The options for the normalization method, for the choice between viability and inhibition, for the p-value of the outliers are the same as already seen. In addition, it is also possible to change the name of the drugs directly from the interface.
The first plot shows a matrix with the average of the replicates present in the source file for each dose combination and there is the usual button to download it. Below then we have two tabs, one for the plots relating to the individual drugs and the other for the combination.
In the first tab we have the plots for the dose-response curve of the two drugs under examination and the representation of all five models. This is the same plot also seen in the “Single Drug” tab. In this case also, the R2 value is calculated for each of the five models and in both drugs. The results are shown in the last plot, in which there are the points of intersection of the R2 for one drug and the other. The points that are most located at the top right are those with the most suitable model for the data under examination. This way we can choose the right model for our experiment.

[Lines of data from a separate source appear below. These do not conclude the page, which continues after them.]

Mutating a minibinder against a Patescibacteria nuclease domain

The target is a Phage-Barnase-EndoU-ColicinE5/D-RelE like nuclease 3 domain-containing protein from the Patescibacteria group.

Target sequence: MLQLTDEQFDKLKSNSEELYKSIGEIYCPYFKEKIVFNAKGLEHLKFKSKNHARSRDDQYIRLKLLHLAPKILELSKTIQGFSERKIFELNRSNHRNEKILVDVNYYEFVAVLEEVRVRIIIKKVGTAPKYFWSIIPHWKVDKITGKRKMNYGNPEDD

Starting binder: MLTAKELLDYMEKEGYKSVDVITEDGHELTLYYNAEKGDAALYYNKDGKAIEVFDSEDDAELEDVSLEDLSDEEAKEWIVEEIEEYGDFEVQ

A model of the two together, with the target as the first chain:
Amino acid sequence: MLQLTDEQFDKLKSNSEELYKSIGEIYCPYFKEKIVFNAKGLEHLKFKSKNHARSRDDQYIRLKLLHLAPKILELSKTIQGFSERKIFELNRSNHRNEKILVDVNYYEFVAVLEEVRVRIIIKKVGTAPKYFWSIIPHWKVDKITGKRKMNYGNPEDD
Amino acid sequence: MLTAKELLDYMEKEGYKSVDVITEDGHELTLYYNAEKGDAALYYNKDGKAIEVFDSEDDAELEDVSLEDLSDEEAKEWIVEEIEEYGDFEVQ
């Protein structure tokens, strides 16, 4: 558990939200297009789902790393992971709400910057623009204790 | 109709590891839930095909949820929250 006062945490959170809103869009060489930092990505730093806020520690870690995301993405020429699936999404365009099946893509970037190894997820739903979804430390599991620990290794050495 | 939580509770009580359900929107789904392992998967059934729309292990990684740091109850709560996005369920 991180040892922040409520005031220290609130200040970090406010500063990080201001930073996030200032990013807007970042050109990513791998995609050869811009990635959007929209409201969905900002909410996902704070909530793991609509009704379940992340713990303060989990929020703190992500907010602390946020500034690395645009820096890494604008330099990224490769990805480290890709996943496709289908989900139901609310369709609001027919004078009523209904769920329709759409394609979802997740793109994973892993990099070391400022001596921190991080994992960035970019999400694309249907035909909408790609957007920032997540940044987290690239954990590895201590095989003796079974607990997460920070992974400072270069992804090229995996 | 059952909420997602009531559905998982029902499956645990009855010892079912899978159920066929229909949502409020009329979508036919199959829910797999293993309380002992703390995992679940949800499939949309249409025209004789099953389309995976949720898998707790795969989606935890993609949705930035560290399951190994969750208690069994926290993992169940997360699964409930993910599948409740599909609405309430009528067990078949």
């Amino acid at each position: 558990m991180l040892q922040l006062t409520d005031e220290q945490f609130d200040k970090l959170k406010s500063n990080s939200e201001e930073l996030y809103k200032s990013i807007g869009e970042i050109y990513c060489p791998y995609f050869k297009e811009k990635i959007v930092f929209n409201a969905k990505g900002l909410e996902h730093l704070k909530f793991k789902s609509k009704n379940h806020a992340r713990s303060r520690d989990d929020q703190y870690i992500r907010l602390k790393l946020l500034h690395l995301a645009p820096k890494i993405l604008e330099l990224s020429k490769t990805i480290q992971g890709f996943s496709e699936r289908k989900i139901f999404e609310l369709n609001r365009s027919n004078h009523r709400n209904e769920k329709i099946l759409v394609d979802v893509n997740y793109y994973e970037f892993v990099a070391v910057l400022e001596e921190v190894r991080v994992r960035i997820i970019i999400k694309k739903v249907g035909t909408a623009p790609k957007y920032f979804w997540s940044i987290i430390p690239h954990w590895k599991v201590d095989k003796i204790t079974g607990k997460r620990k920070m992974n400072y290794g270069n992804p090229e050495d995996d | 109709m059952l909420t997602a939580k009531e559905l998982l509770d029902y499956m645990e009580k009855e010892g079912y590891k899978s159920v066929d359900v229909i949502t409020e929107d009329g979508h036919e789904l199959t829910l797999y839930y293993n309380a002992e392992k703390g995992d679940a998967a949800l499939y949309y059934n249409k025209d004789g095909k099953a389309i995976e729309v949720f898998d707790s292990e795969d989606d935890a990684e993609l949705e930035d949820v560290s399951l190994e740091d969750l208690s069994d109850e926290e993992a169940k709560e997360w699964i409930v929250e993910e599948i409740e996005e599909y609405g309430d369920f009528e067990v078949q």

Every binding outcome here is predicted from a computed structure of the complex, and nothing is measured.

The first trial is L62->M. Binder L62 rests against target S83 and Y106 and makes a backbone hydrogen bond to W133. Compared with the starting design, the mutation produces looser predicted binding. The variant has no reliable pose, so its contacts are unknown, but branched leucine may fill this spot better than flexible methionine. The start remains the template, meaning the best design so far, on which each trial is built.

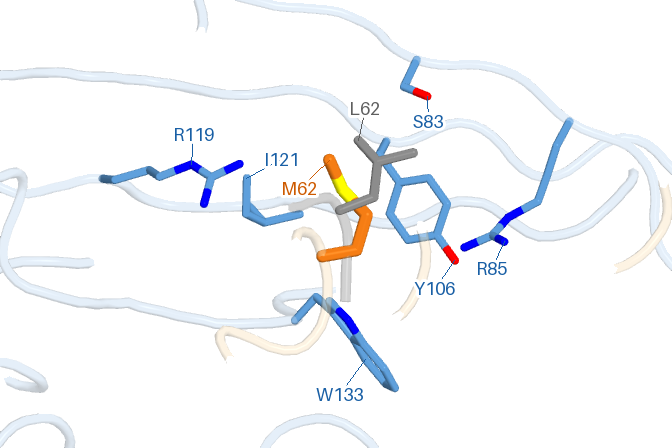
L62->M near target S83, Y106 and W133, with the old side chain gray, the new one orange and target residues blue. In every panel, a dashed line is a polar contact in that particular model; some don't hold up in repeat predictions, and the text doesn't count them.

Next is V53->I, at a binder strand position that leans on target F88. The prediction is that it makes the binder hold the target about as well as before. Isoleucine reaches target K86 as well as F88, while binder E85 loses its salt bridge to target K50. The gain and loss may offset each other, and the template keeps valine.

In the second tab it is possible to choose the model for the combination index from five different options: Response Additivity model, Highest Single Agent (HSA) model, Bliss Independence model, Loewe Additivity model and Zero Interaction Potency (ZIP) model. By selecting the different models from the drop-down menu, the corresponding formula will appear in the panel. In the case of the Loewe Additivity model and ZIP model, since they use an Effect-Based Strategy, it is also necessary to choose the model for the dose-response curve.

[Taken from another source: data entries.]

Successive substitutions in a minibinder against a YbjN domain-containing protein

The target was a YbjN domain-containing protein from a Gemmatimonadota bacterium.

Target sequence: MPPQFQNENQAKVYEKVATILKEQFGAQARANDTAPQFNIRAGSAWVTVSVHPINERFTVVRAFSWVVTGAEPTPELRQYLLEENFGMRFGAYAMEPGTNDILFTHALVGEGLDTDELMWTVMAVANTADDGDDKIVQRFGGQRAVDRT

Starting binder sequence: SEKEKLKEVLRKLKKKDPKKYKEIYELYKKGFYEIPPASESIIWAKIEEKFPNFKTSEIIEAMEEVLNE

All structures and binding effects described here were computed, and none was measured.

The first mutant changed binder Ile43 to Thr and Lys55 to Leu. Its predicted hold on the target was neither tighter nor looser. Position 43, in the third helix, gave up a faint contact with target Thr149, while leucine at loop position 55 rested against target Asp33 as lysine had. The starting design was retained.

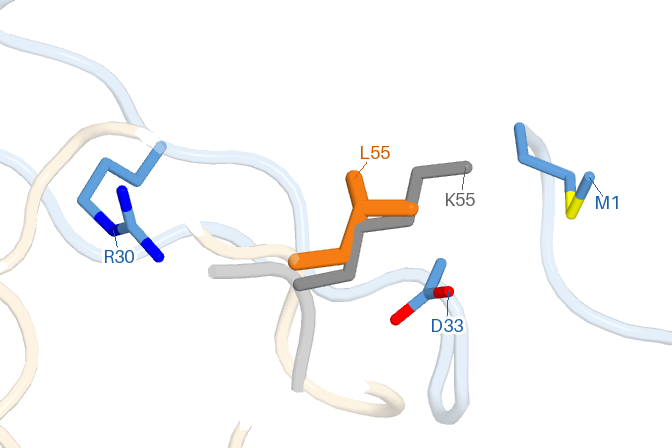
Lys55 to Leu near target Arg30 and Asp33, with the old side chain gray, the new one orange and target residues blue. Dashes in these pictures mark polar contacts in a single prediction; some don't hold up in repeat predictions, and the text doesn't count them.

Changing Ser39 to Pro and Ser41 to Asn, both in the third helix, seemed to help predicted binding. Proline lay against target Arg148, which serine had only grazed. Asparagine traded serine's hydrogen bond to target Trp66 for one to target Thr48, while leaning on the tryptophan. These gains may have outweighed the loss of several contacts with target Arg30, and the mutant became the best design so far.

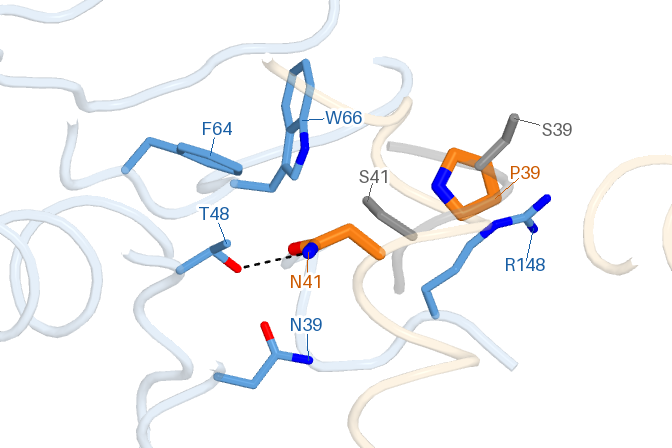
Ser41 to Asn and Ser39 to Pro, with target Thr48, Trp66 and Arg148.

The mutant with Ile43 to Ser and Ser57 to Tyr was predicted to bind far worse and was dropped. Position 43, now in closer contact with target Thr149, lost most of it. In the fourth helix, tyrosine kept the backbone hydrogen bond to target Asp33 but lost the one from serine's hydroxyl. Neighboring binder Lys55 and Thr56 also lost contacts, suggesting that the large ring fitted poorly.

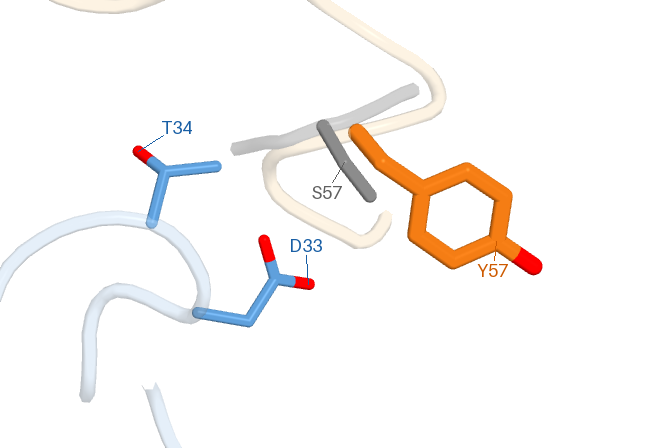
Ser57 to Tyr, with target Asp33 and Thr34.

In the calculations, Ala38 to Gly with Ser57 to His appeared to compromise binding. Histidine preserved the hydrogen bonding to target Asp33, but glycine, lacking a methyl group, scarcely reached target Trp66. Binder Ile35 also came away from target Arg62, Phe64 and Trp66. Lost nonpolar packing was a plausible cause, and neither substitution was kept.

The next table shows the two R2 values for the five models, the same ones also present in the previous plot. The two plots below show the values of the combination index for each combination of doses under examination based on the models chosen; blue represents synergy, red antagonism and black additivity. These are two different representations of the same results: in the first case there are dots with dimensions proportional to the strength of synergy or antagonism, while in the second case we have a matrix with colors of intensity proportional to the values of combination index reported within the cells. You can then browse through the various models to see how the results vary for the same data. Finally, you can download the single plots or the report with all the plots.